Good luck! (and if you don't make any changes, even small ones, you won't see any results... so aren't little results better than none?)
Thursday, May 17, 2007, 8:55 AM
And, OP, even by your calculations you won't be able to lose 30 in 3 months. There are 12 weeks in 3 months. Take an average of 1.5 lb/week weight loss (either by reducing intake or increasing exercise or a combination of the two), which you said you expect. This means that in 12 weeks you can expect to lose 18 lbs. This is very respectable. Even if you lose 2 lb/week, you'll still only lose 24 lb. in 3 months.
You are more likely to reach your goals if they are realistic. If you set unrealistic goals, you'll feel very frustrated very soon and may give up.
We all want to be gorgeous by next week, but it doesn't work like that, unfortunately.
In any case, good luck!
Thursday, May 17, 2007, 9:50 AM
1-2 lbs is a healthy amount of weight loss per week.
3500 calories is equal to a pound (to sort of translate the above into "American" English.) That means that, if what you've been doing has caused your weight to remain stable (and not slowly be climbing), then if you reduce your calories by 500 a day, you'll have a deficit of 3500 cals a week = 1lb of weight loss. If you reduce your calories by 1000 a day, you'll lose 2lbs a week.
You can reduce calories two ways: by reducing the number of calories you consume, and by increasing the number of calories you burn.
I find that a very tough cardio workout burns about 10 calories a minute, for me, according to the machines, which I've heard overestimate. So, I'd have to do 50 minutes of intense cardio to burn 500 calories. I am not in good enough shape to do 50 minutes of intense cardio. Maybe I could do 20. So then I have my deficit of 200 calories, from exercise. If I cut an additional 300 cals from my food, I'll lose 1lb a week.
So, the article is both right and wrong. You can lose 1-2 lbs per week safely, but you need to do more than just climb some stairs. Also, over time, the person should be able to go farther and faster before they get tired.
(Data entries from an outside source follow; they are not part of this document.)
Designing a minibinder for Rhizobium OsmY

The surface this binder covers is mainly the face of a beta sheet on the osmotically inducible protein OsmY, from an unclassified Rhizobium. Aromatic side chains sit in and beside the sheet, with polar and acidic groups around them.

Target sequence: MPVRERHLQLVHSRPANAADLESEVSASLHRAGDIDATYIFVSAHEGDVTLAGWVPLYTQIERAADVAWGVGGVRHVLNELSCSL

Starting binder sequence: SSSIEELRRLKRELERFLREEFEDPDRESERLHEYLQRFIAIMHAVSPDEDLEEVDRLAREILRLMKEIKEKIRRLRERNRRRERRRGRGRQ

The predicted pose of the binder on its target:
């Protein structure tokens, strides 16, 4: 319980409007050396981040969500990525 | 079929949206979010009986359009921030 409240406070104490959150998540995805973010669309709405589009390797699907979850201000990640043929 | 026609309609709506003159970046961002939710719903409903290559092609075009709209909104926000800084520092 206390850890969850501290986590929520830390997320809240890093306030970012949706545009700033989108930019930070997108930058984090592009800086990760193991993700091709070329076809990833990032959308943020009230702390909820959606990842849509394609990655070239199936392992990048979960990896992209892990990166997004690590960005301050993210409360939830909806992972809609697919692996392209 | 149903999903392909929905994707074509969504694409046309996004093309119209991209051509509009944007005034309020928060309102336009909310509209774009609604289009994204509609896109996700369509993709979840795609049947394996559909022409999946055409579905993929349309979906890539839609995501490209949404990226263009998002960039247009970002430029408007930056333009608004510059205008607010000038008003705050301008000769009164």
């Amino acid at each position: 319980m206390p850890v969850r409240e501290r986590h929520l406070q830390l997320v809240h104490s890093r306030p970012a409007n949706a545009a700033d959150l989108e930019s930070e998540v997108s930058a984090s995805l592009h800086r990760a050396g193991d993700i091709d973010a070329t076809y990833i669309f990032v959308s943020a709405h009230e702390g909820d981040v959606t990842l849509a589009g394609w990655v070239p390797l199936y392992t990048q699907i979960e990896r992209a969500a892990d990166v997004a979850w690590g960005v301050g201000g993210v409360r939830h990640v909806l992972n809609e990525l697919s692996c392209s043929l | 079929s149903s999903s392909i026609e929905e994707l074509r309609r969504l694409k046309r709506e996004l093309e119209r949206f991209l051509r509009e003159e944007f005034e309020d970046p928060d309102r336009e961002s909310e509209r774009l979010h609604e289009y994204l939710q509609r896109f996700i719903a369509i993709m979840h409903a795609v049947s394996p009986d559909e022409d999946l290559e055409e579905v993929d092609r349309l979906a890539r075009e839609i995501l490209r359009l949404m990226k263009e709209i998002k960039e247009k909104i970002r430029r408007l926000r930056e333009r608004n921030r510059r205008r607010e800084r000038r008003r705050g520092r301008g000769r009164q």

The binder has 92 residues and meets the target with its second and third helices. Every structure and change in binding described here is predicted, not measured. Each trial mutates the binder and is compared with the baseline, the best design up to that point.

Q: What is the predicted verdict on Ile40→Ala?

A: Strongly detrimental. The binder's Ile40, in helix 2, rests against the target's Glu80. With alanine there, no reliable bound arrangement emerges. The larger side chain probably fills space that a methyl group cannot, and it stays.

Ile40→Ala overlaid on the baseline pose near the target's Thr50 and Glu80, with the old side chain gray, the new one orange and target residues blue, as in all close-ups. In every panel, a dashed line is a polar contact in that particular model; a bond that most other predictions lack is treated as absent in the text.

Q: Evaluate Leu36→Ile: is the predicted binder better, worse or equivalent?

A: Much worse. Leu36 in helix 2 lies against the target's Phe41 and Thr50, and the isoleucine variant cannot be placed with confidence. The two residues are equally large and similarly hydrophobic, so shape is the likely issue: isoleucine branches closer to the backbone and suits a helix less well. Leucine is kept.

Thursday, May 17, 2007, 10:34 AM
Remember the number on the scale measures many things, water retention, muscle mass, etc. Somedays you will retain water because of the sodium in your diet or monthly cycle. Once you begin exercising you will develope muscles which weigh than fat. The scale may not move but your clothes will feel looser. Eat and move for good health and not just to be a slave to the scale. Good luck.
Monday, June 04, 2007, 4:40 PM
You lose fat when you use more calories than you eat, whether you're eating less calories from dieting, or using more because of exercise.
Health-wise, it is better for you to exercise as well. It's always a good ideat o get your heart and body into shape.
Monday, June 04, 2007, 5:05 PM
Exercise is about so much more than weight loss - heart health, blood pressure, cholesterol reduction, mood stabilization, strength, prevention of osteoporosis, etc, etc. It would be ridiculous to reject exercise just because someone says it isn't a major factor towards weight loss when it gives so many other benefits.